The next day, the Maersk Hangzhou was approached by four Houthi skiffs armed with mounted weapons. At approximately 6:30 A.M. local time (03:30 GMT), the Houthi squadron sailed within 20 m of the Maersk Hangzhou, fired upon the Maersk Hangzhou using both crew-served weapons and small arms, and attempted to board the ship and seize it. The freighter's security contractors then engaged the Houthis while the freighter again issued a distress call. MH-60R helicopters from the Gravely and the aircraft carrier USS Dwight D. Eisenhower were then dispatched to the scene. On arriving they were engaged by the Houthi squadron. The American helicopters returned fire, sinking three of the Houthi craft and killing their crews. The fourth Houthi boat managed to escape. There was no damage to U.S. personnel or equipment, and no injuries to the crew of the Maersk Hangzhou.

==Aftermath==
The U.S. Central Command said that the Houthis' assault on the Maersk Hangzhou was the 23rd "illegal attack by the Houthis on international shipping" since 19 November 2023. The Houthis acknowledged ten of its members were killed in the engagement. The Maersk Hangzhou was able to continue its journey north to Port Suez under its own power. The day after the engagement on the Maersk Hangzhou, Maersk announced that it was once again suspending its operations through the Red Sea for at least 48 hours. On 2 January, Maersk announced that it had "decided to pause all transits through the Red Sea / Gulf of Aden until further notice"; three days later, the company confirmed that "all Maersk vessels due to transit the Red Sea / Gulf of Aden will be diverted south around the Cape of Good Hope for the foreseeable future."

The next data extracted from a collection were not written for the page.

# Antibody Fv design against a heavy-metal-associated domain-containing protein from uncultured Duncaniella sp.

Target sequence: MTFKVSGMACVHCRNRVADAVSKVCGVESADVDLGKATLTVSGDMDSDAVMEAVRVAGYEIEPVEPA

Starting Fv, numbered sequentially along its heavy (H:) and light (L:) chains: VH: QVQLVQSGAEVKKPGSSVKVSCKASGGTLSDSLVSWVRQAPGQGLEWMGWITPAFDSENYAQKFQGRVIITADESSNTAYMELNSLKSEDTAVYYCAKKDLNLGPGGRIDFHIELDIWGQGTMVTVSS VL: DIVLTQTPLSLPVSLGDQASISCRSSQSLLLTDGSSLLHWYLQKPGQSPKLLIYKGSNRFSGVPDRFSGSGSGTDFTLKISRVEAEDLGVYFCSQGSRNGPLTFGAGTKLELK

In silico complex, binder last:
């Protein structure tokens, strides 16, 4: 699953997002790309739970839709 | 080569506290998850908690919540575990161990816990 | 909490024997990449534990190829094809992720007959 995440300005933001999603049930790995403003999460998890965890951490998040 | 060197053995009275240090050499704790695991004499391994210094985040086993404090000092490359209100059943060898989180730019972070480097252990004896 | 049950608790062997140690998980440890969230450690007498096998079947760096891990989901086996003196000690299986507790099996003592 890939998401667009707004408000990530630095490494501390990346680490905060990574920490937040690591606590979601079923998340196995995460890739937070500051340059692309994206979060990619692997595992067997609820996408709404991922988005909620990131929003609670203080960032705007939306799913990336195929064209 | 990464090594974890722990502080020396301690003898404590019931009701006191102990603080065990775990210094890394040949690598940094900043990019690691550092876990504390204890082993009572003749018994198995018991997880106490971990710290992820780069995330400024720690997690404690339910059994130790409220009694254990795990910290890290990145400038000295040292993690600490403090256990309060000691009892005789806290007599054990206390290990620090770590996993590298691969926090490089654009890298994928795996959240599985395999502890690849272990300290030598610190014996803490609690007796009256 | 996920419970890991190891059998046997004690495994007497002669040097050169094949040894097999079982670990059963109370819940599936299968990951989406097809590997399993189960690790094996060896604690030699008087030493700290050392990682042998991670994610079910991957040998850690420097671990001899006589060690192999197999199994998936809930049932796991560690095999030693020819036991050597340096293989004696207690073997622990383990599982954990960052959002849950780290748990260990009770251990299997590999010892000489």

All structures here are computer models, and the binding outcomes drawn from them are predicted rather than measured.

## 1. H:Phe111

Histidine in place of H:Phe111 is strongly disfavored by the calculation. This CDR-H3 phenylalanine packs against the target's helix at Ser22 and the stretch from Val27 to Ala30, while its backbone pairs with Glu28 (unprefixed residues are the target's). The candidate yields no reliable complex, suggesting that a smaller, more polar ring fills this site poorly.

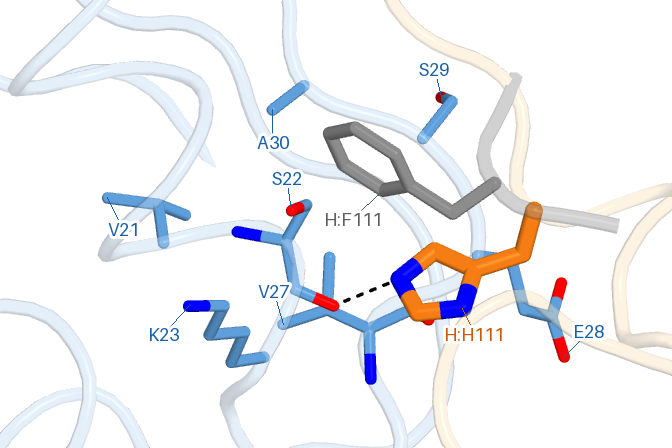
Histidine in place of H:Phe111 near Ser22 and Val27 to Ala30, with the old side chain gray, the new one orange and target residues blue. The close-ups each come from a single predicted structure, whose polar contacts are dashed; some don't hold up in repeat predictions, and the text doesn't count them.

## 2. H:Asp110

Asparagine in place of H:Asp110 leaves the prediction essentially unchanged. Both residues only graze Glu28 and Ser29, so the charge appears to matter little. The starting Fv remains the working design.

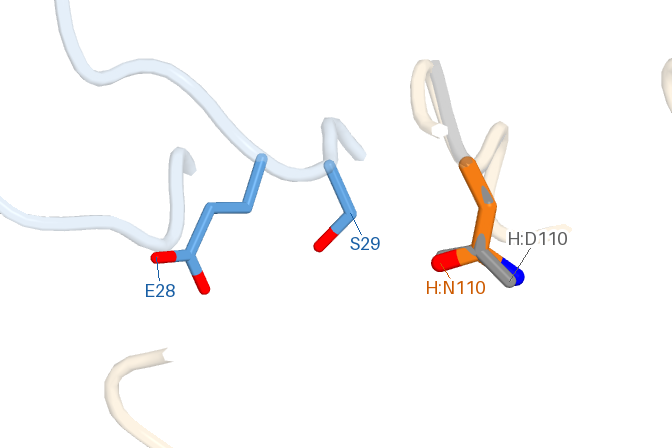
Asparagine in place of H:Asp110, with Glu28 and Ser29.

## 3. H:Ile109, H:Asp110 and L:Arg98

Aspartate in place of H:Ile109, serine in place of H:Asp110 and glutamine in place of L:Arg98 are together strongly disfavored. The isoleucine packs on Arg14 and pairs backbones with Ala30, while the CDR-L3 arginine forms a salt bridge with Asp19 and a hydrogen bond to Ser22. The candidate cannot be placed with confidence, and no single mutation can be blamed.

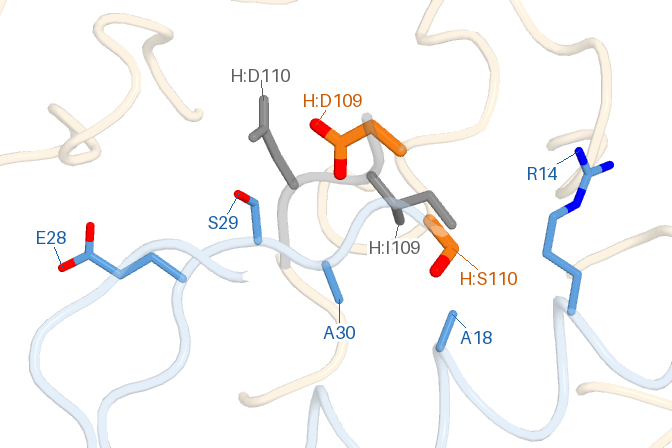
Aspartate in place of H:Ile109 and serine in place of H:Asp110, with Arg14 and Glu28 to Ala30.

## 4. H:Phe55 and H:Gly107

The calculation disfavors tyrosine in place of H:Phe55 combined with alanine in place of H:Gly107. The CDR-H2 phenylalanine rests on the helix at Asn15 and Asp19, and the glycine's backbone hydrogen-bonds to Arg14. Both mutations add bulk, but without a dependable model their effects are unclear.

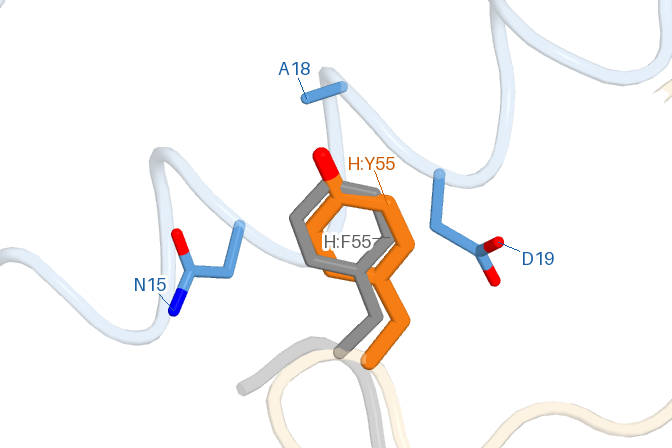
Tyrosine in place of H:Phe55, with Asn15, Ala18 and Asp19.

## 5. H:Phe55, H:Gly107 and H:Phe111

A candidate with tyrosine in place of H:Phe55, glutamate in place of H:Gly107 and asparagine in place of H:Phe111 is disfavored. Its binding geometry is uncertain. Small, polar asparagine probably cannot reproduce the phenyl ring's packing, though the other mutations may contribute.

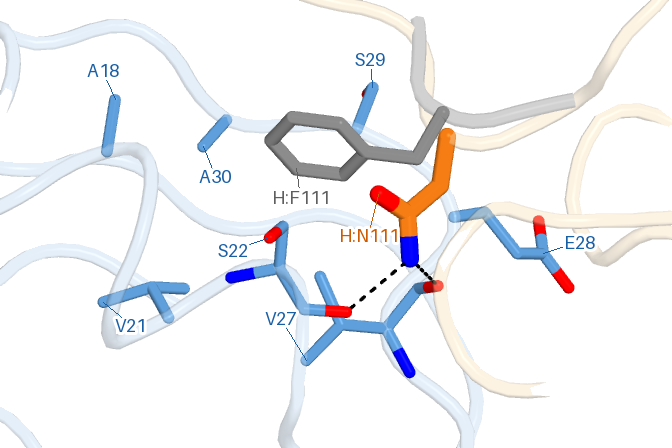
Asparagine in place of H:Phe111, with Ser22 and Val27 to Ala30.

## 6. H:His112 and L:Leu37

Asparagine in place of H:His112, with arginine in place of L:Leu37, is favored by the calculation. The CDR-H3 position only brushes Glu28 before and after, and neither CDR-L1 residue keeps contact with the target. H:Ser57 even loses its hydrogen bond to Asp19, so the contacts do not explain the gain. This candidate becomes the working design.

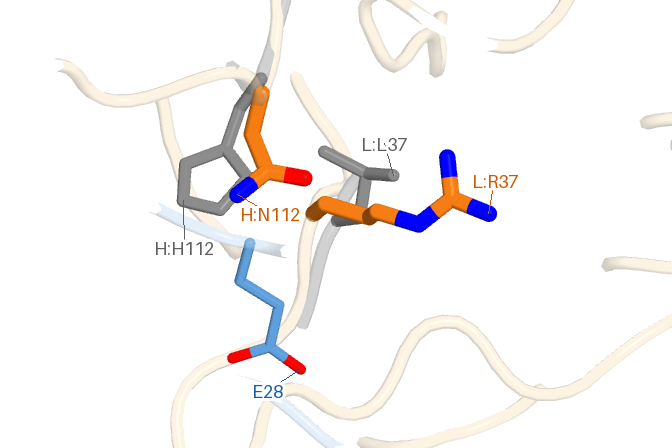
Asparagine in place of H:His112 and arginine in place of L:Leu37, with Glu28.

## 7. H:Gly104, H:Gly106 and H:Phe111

On 4 January, the U.S. and its allies (Australia, Bahrain, Belgium, Canada, Denmark, Germany, Italy, Japan, the Netherlands, New Zealand, Singapore, and the UK) issued a "final warning" to the Houthis in a joint statement, calling for "the immediate end of these illegal attacks and release of unlawfully detained vessels and crews" and stating "The Houthis will bear the responsibility of the consequences should they continue to threaten lives, the global economy, and free flow of commerce in the region's critical waterways." British Foreign Secretary David Cameron, in a telephone call to Iranian Foreign Minister Hossein Amir-Abdollahian, said that the UK held Iran responsible for halting airstrikes on commercial ships in the Red Sea, given Iran's "longstanding support to the Houthis"; Grant Shapps, the UK's defense minister, said that Britain would consider "direct action" against the Houthis to prevent future "unlawful seizures and attacks" in the Red Sea.

On 7 January, the Houthis demanded that all commercial ships denounce Israel or face attack; they also vowed more retaliatory attacks against the U.S. Navy.